Top of Exercise input
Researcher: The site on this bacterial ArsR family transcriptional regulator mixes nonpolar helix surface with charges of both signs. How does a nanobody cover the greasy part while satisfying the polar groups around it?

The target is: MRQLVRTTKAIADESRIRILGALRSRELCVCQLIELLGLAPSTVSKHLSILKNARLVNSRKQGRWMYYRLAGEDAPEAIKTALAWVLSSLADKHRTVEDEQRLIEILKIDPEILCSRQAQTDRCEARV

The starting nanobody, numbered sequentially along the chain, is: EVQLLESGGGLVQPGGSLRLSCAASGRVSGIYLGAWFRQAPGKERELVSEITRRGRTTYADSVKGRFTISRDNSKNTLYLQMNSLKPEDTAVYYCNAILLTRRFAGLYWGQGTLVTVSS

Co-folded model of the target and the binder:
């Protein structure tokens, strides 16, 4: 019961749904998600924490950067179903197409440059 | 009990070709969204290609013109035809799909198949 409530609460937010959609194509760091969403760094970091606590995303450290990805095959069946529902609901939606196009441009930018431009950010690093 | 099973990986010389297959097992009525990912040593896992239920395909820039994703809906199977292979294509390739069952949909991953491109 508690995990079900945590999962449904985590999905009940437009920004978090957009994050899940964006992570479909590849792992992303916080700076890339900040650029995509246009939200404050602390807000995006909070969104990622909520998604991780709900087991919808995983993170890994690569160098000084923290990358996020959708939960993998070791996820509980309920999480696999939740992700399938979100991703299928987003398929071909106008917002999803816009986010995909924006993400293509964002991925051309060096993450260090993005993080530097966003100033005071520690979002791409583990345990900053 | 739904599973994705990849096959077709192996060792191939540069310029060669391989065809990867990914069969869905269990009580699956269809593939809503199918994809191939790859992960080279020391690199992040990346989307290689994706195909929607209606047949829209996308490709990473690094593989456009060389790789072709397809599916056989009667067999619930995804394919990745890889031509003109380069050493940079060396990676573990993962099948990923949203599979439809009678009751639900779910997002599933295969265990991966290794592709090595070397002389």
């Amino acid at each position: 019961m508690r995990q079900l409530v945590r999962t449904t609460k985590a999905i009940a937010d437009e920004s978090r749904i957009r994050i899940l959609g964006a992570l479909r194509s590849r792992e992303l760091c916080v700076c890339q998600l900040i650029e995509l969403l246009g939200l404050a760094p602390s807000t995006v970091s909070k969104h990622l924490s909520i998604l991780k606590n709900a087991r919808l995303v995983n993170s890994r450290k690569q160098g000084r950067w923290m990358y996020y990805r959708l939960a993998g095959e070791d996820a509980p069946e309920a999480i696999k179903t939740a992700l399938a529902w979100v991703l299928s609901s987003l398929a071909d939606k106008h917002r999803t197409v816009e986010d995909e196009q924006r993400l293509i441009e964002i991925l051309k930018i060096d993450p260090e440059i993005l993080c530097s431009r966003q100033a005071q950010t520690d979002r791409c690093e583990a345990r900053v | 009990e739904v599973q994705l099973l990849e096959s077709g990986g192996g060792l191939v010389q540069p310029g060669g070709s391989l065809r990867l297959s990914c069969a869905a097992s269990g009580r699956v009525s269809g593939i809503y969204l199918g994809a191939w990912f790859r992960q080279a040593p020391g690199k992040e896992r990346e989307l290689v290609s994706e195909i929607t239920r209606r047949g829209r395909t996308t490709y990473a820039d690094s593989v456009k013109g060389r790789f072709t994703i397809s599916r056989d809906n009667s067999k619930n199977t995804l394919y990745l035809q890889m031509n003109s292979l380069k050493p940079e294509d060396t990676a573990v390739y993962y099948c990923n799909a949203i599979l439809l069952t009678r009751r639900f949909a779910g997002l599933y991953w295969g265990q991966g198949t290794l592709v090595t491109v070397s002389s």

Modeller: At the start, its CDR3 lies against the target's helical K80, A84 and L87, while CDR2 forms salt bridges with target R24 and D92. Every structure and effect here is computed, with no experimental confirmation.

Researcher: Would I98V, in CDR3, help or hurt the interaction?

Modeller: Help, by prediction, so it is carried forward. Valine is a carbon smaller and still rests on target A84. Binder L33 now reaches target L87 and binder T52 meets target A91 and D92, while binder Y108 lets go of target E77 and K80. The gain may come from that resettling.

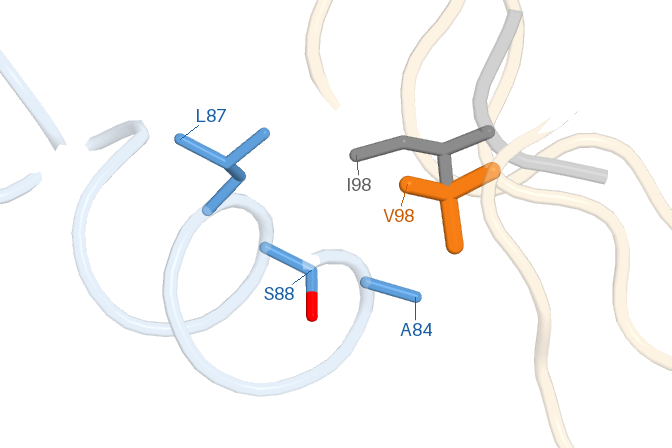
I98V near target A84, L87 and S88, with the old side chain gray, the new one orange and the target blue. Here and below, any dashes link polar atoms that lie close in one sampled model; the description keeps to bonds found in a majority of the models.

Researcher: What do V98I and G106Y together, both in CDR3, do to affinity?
Bottom of Exercise input
Set out every record exactly, images excluded.

Output of the exercise:
Researcher: The site on this bacterial ArsR family transcriptional regulator mixes nonpolar helix surface with charges of both signs. How does a nanobody cover the greasy part while satisfying the polar groups around it?

The target is: MRQLVRTTKAIADESRIRILGALRSRELCVCQLIELLGLAPSTVSKHLSILKNARLVNSRKQGRWMYYRLAGEDAPEAIKTALAWVLSSLADKHRTVEDEQRLIEILKIDPEILCSRQAQTDRCEARV

The starting nanobody, numbered sequentially along the chain, is: EVQLLESGGGLVQPGGSLRLSCAASGRVSGIYLGAWFRQAPGKERELVSEITRRGRTTYADSVKGRFTISRDNSKNTLYLQMNSLKPEDTAVYYCNAILLTRRFAGLYWGQGTLVTVSS

Co-folded model of the target and the binder:
């Protein structure tokens, strides 16, 4: 019961749904998600924490950067179903197409440059 | 009990070709969204290609013109035809799909198949 409530609460937010959609194509760091969403760094970091606590995303450290990805095959069946529902609901939606196009441009930018431009950010690093 | 099973990986010389297959097992009525990912040593896992239920395909820039994703809906199977292979294509390739069952949909991953491109 508690995990079900945590999962449904985590999905009940437009920004978090957009994050899940964006992570479909590849792992992303916080700076890339900040650029995509246009939200404050602390807000995006909070969104990622909520998604991780709900087991919808995983993170890994690569160098000084923290990358996020959708939960993998070791996820509980309920999480696999939740992700399938979100991703299928987003398929071909106008917002999803816009986010995909924006993400293509964002991925051309060096993450260090993005993080530097966003100033005071520690979002791409583990345990900053 | 739904599973994705990849096959077709192996060792191939540069310029060669391989065809990867990914069969869905269990009580699956269809593939809503199918994809191939790859992960080279020391690199992040990346989307290689994706195909929607209606047949829209996308490709990473690094593989456009060389790789072709397809599916056989009667067999619930995804394919990745890889031509003109380069050493940079060396990676573990993962099948990923949203599979439809009678009751639900779910997002599933295969265990991966290794592709090595070397002389």
């Amino acid at each position: 019961m508690r995990q079900l409530v945590r999962t449904t609460k985590a999905i009940a937010d437009e920004s978090r749904i957009r994050i899940l959609g964006a992570l479909r194509s590849r792992e992303l760091c916080v700076c890339q998600l900040i650029e995509l969403l246009g939200l404050a760094p602390s807000t995006v970091s909070k969104h990622l924490s909520i998604l991780k606590n709900a087991r919808l995303v995983n993170s890994r450290k690569q160098g000084r950067w923290m990358y996020y990805r959708l939960a993998g095959e070791d996820a509980p069946e309920a999480i696999k179903t939740a992700l399938a529902w979100v991703l299928s609901s987003l398929a071909d939606k106008h917002r999803t197409v816009e986010d995909e196009q924006r993400l293509i441009e964002i991925l051309k930018i060096d993450p260090e440059i993005l993080c530097s431009r966003q100033a005071q950010t520690d979002r791409c690093e583990a345990r900053v | 009990e739904v599973q994705l099973l990849e096959s077709g990986g192996g060792l191939v010389q540069p310029g060669g070709s391989l065809r990867l297959s990914c069969a869905a097992s269990g009580r699956v009525s269809g593939i809503y969204l199918g994809a191939w990912f790859r992960q080279a040593p020391g690199k992040e896992r990346e989307l290689v290609s994706e195909i929607t239920r209606r047949g829209r395909t996308t490709y990473a820039d690094s593989v456009k013109g060389r790789f072709t994703i397809s599916r056989d809906n009667s067999k619930n199977t995804l394919y990745l035809q890889m031509n003109s292979l380069k050493p940079e294509d060396t990676a573990v390739y993962y099948c990923n799909a949203i599979l439809l069952t009678r009751r639900f949909a779910g997002l599933y991953w295969g265990q991966g198949t290794l592709v090595t491109v070397s002389s």

Modeller: At the start, its CDR3 lies against the target's helical K80, A84 and L87, while CDR2 forms salt bridges with target R24 and D92. Every structure and effect here is computed, with no experimental confirmation.

Researcher: Would I98V, in CDR3, help or hurt the interaction?

Modeller: Help, by prediction, so it is carried forward. Valine is a carbon smaller and still rests on target A84. Binder L33 now reaches target L87 and binder T52 meets target A91 and D92, while binder Y108 lets go of target E77 and K80. The gain may come from that resettling.

I98V near target A84, L87 and S88, with the old side chain gray, the new one orange and the target blue. Here and below, any dashes link polar atoms that lie close in one sampled model; the description keeps to bonds found in a majority of the models.

Researcher: What do V98I and G106Y together, both in CDR3, do to affinity?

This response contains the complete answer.